仕事の朝
1限よりも早い朝。郊外から電車に揺られ、都内へ。
他の大学生は、まだ酒に溺れながら寝ているに違いない、そう思う。
満員電車。座ることが許されない。周りにいるのはスーツを着た社会人。
みんながみんな、生気のない顔をして、ただただ時間が流れていくのを待っている。
いつか、自分もこういう大人になるのだろう。
今こうして自由に好きなことを仕事をして、大学なんてまともに通わないで、責任放棄の無茶なことだけ上にぶん投げて、現場と外界の人たちにはいい顔。そんな生き方も今しかできない。
大学生ゆえの無責任な働き方。無責任な人生の歩み。そういう自覚はもっている。
そんな僕だからできることがある、作れるものがあるのだと、そう言い聞かせながら、今日の働き場へと降りていく。

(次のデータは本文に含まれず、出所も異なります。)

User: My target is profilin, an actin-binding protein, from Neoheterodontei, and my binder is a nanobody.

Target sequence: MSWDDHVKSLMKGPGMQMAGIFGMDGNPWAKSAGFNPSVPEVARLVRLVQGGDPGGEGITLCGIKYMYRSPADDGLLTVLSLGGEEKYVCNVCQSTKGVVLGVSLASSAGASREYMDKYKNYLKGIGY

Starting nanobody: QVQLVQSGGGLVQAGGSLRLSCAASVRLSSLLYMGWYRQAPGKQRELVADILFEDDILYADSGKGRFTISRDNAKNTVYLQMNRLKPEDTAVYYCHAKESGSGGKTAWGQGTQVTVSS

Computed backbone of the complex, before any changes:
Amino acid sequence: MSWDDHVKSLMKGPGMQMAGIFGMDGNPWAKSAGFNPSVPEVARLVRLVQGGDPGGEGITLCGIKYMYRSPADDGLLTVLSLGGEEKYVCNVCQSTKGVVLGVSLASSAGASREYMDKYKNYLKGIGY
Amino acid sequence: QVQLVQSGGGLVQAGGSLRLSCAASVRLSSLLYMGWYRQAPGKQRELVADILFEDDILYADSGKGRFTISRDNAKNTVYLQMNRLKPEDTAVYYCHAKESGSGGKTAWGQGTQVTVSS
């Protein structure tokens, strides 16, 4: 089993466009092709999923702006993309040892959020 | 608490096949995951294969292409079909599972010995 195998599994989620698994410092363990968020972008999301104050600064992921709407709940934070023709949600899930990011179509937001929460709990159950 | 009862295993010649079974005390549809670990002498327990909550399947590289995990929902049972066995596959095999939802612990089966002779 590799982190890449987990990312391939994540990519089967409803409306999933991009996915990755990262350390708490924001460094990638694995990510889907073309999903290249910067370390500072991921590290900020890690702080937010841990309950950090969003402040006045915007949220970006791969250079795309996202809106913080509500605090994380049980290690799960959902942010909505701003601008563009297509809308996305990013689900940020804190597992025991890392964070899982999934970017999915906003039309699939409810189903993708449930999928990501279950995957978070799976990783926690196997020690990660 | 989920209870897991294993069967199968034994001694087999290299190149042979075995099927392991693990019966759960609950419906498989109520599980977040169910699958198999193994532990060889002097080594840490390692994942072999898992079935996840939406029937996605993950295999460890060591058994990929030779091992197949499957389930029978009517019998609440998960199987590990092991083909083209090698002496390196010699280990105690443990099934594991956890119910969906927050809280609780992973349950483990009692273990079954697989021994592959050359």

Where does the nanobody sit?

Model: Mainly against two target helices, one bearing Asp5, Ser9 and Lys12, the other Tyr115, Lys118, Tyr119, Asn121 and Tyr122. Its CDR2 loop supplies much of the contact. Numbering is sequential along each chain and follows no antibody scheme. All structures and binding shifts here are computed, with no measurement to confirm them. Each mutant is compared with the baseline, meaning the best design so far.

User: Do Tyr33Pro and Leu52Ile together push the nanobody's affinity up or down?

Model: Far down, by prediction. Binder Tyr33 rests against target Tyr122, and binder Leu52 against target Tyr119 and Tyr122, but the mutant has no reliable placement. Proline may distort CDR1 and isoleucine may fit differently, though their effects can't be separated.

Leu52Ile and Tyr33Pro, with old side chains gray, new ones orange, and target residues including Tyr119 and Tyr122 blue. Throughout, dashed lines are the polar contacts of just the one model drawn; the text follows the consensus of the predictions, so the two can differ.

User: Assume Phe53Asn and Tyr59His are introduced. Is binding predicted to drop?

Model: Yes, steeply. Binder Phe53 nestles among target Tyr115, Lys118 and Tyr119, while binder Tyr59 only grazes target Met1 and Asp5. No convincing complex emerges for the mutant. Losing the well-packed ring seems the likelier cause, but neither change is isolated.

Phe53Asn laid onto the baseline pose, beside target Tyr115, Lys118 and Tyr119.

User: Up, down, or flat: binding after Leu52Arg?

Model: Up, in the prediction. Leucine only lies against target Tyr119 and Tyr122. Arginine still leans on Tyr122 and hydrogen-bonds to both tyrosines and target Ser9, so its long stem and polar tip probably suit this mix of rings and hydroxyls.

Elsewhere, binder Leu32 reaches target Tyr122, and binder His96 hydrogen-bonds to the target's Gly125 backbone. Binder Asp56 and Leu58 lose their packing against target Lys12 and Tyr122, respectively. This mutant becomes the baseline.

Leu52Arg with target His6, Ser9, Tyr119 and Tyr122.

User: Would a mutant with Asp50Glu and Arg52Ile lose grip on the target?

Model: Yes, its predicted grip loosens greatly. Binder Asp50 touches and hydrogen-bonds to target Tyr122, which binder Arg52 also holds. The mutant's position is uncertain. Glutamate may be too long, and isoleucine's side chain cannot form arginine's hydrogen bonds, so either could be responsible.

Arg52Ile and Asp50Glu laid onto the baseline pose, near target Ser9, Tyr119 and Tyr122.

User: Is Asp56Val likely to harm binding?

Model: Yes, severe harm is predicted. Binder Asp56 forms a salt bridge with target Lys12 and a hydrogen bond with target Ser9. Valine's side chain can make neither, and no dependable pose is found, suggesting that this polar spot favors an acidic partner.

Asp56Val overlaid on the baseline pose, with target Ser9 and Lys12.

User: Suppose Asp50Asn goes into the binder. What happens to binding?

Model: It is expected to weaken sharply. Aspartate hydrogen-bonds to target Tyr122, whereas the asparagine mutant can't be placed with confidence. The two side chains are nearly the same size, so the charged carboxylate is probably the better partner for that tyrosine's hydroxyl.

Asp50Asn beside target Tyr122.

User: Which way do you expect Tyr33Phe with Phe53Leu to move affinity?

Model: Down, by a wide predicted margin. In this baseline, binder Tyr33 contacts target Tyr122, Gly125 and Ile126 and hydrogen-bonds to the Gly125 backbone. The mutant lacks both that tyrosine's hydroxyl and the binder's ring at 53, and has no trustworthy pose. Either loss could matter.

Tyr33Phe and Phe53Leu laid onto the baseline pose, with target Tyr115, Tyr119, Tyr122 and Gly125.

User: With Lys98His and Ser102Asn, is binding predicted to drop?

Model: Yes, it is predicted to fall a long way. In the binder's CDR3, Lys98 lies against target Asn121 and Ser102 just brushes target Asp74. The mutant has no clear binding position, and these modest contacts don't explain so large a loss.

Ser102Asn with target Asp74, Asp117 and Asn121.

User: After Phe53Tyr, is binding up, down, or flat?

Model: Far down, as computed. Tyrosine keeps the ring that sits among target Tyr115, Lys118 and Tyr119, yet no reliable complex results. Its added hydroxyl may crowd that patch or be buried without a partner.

混むエスカレーター。コンビニでおにぎりを買って、歩きながら食べる。
外の空気は気付けば、初夏。感じ続ける花粉と少し汗をかかせるようになった熱気。
ちょっと服がベタっとしたか。そろそろ制汗剤でも買わなきゃか。
回らない頭を徐々に仕事モード。一緒に歩いていた社畜たちとおさらば。
道を一本、また一本中へと入っていく。
辿り着いた先にある重い扉一枚を開けて、すれ違う人たちと「おはようございます……」と明るさが感じられない声で対話していく。
スマホで今日の部屋を確認。いつも通りの場所。
部屋に向かえば向かうだけ人がいなくなる。朝イチの撮影。出社しているスタッフも一部だけ。演者は普通はまだ来ない。
そう。普通は――。
「なんでもういるんですか」
この部屋に入る前。その直前。そこから見えていた。
扉のガラスぶちから、座ったまま、地面につかない足をバタバタと宙に浮かせている彼女の人影が――。
「『早起きは大事』っていうじゃん」
ふわっとした、ちょっとバカそうな、柔らかい声質。
背後から現れた僕に、首を後ろに捻りながら、顔を覗かせてくれる。